If your input XML specification files have dependencies among them, all input files must be generated at once; i.e. you cannot do something like fast_type_gen input1.xml
and then fast_type_gen input2.xml
if input2.xml is dependent on input1.xml. An input FAST specification file A is only dependent on another file B if and only if B contains a static templateRef where the name of templateRef is only defined in A. In addition, fast_type_gen
cannot handle circular dependency between its input files.
To encode/decode FAST messages correctly, each FAST template must have a unique template identifier. The specification does not define how to map template names to template identifiers. In our implementation, we choose to use the number specified by the id
attribute in the template definition, as the template identifier for encoder/decoder purposes. Furthermore, even though FAST specification does not have any restriction on what the id attributes for fields can be, fast_type_gen
can generate valid C++ code only when the value for id attributes are unsigned 32 bits integers.

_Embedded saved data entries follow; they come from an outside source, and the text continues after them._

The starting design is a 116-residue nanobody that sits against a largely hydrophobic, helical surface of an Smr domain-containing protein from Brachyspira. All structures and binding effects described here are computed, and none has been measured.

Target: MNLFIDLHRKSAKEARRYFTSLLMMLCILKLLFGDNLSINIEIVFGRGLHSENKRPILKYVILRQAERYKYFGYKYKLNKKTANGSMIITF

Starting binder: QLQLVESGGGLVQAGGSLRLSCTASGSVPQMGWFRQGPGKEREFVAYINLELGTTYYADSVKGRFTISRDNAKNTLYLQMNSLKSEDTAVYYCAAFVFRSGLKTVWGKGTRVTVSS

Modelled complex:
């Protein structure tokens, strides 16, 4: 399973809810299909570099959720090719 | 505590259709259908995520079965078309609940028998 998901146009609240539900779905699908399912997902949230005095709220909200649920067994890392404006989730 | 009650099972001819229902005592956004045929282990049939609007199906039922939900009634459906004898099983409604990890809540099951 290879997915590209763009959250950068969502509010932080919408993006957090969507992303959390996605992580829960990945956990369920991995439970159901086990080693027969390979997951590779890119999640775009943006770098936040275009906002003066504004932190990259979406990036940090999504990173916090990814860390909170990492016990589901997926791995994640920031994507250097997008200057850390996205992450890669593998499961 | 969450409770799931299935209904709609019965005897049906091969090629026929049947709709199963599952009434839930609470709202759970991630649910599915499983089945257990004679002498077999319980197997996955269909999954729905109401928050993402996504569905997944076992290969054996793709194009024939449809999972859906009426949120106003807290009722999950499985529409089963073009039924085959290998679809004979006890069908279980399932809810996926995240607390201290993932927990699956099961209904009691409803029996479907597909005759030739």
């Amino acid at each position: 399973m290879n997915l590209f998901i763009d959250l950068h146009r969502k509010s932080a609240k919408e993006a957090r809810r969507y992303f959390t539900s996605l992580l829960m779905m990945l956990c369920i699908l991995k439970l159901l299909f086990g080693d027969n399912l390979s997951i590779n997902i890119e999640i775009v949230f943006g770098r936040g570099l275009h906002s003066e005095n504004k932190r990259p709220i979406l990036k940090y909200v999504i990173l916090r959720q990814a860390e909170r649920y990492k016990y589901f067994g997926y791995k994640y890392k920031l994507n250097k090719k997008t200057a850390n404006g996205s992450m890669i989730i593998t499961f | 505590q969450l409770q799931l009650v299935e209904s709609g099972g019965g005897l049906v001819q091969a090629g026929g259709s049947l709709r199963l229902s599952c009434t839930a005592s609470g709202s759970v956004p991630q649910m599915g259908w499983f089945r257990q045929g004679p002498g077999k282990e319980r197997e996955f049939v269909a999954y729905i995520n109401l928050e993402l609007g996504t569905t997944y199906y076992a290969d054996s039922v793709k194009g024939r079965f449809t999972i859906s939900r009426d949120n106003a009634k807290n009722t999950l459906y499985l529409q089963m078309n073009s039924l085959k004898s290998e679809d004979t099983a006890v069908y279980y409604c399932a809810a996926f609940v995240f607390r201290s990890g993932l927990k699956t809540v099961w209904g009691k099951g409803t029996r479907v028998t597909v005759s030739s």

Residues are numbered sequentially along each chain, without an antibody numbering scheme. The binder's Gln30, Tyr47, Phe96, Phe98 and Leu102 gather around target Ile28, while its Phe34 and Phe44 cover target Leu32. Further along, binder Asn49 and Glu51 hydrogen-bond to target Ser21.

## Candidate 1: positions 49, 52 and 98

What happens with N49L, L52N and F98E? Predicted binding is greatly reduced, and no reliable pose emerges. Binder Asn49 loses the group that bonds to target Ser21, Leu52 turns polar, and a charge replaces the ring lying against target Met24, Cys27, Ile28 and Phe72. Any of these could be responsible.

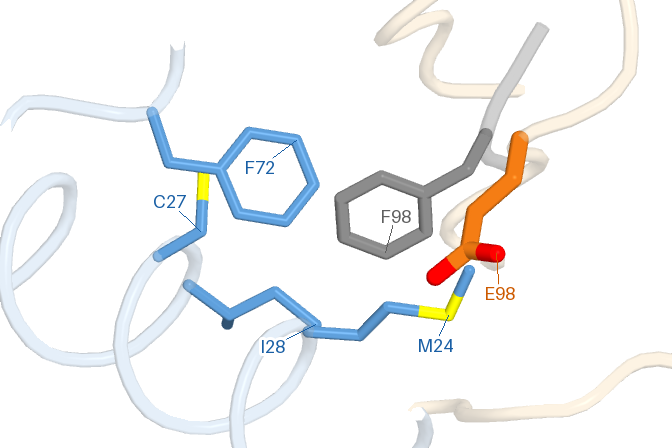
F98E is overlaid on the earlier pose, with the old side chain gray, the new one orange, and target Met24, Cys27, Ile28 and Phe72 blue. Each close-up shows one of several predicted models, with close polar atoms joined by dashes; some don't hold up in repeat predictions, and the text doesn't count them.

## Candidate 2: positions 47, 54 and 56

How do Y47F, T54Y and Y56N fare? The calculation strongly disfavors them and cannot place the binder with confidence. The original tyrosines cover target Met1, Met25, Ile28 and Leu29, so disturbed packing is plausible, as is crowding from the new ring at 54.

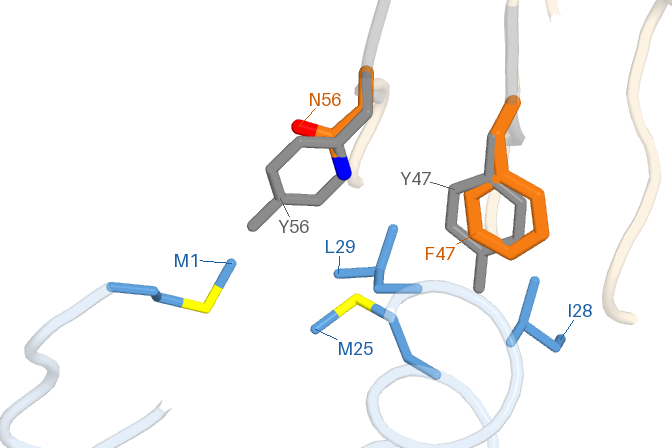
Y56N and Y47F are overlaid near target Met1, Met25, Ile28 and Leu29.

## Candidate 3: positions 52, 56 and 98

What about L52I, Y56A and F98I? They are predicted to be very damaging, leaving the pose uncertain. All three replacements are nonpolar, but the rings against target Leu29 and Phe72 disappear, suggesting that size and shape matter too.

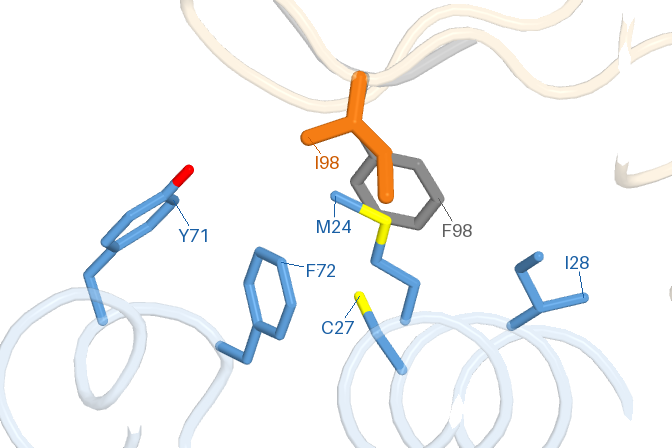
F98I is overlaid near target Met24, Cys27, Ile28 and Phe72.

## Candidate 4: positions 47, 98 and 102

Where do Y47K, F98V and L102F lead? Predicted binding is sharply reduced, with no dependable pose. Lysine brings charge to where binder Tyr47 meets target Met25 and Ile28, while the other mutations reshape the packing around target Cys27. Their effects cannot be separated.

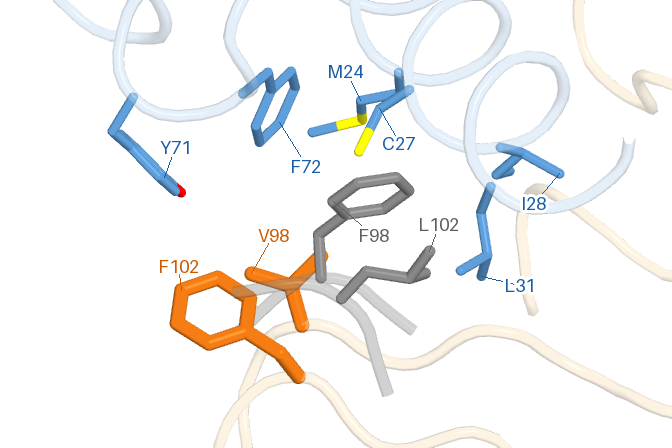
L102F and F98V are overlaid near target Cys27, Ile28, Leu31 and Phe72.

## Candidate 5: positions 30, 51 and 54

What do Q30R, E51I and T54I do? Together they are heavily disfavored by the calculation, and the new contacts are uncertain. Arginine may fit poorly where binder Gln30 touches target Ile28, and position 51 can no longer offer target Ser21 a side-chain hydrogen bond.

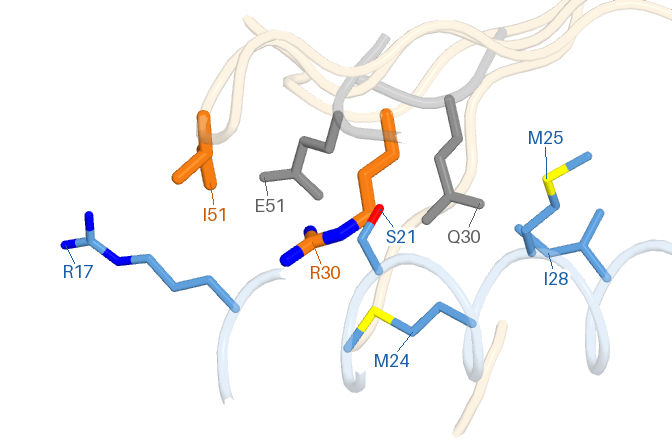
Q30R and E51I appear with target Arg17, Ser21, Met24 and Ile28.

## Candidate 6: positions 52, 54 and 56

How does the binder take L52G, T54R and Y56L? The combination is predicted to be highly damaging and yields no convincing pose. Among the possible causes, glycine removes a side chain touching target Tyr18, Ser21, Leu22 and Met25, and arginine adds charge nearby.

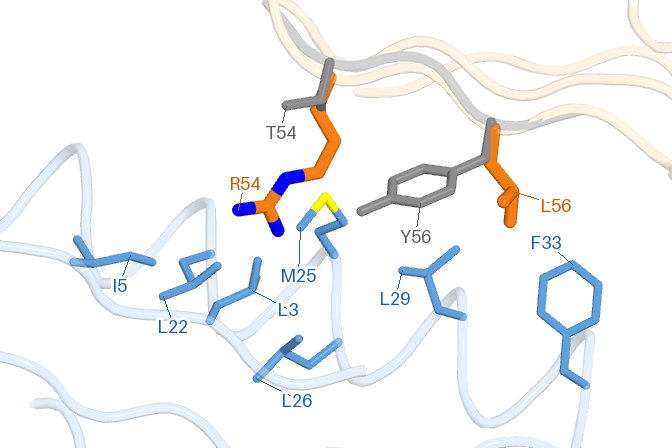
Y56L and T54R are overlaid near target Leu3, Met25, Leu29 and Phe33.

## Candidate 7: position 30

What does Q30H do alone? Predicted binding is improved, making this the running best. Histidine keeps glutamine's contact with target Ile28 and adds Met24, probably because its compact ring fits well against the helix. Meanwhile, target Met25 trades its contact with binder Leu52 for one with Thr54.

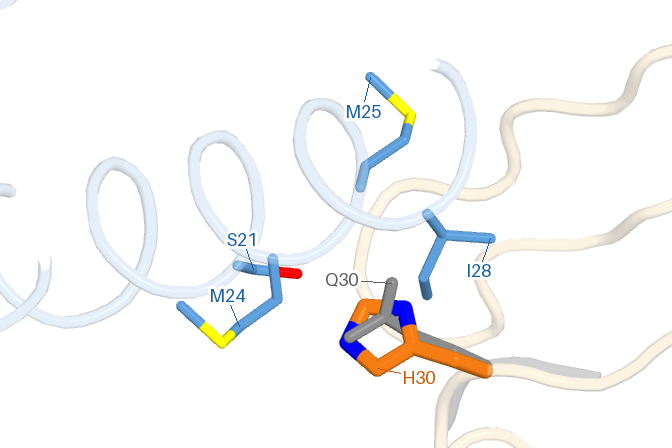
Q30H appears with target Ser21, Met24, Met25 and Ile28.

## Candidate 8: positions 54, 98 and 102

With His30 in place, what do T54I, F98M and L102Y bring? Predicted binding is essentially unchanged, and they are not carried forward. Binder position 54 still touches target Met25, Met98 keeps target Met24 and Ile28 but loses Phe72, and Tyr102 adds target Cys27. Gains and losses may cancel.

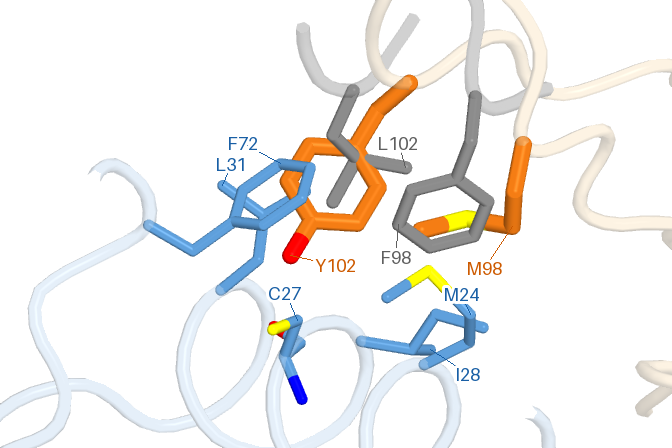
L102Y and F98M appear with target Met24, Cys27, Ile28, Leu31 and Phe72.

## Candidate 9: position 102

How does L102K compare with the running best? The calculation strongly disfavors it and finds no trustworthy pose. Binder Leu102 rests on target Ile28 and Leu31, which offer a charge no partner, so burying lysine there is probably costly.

There are some limitations in the current implementation of mFAST. For one, fast_type_gen
is not robust enough to report syntactic or semantic errors from its input files. It's possible that the code generation process can succeed and yet the generated code won't compile or even executed correctly if errors exist in its input files. For example, if the names of templates or fields are not valid C++ identifiers, the generated code would not compile. This is an issue to be addressed in the future release of this product.
Another approach to use a template specification is to explicitly read the XML file in the application; however, this approach loses type safety and the XML parser would increase the application memory footprint.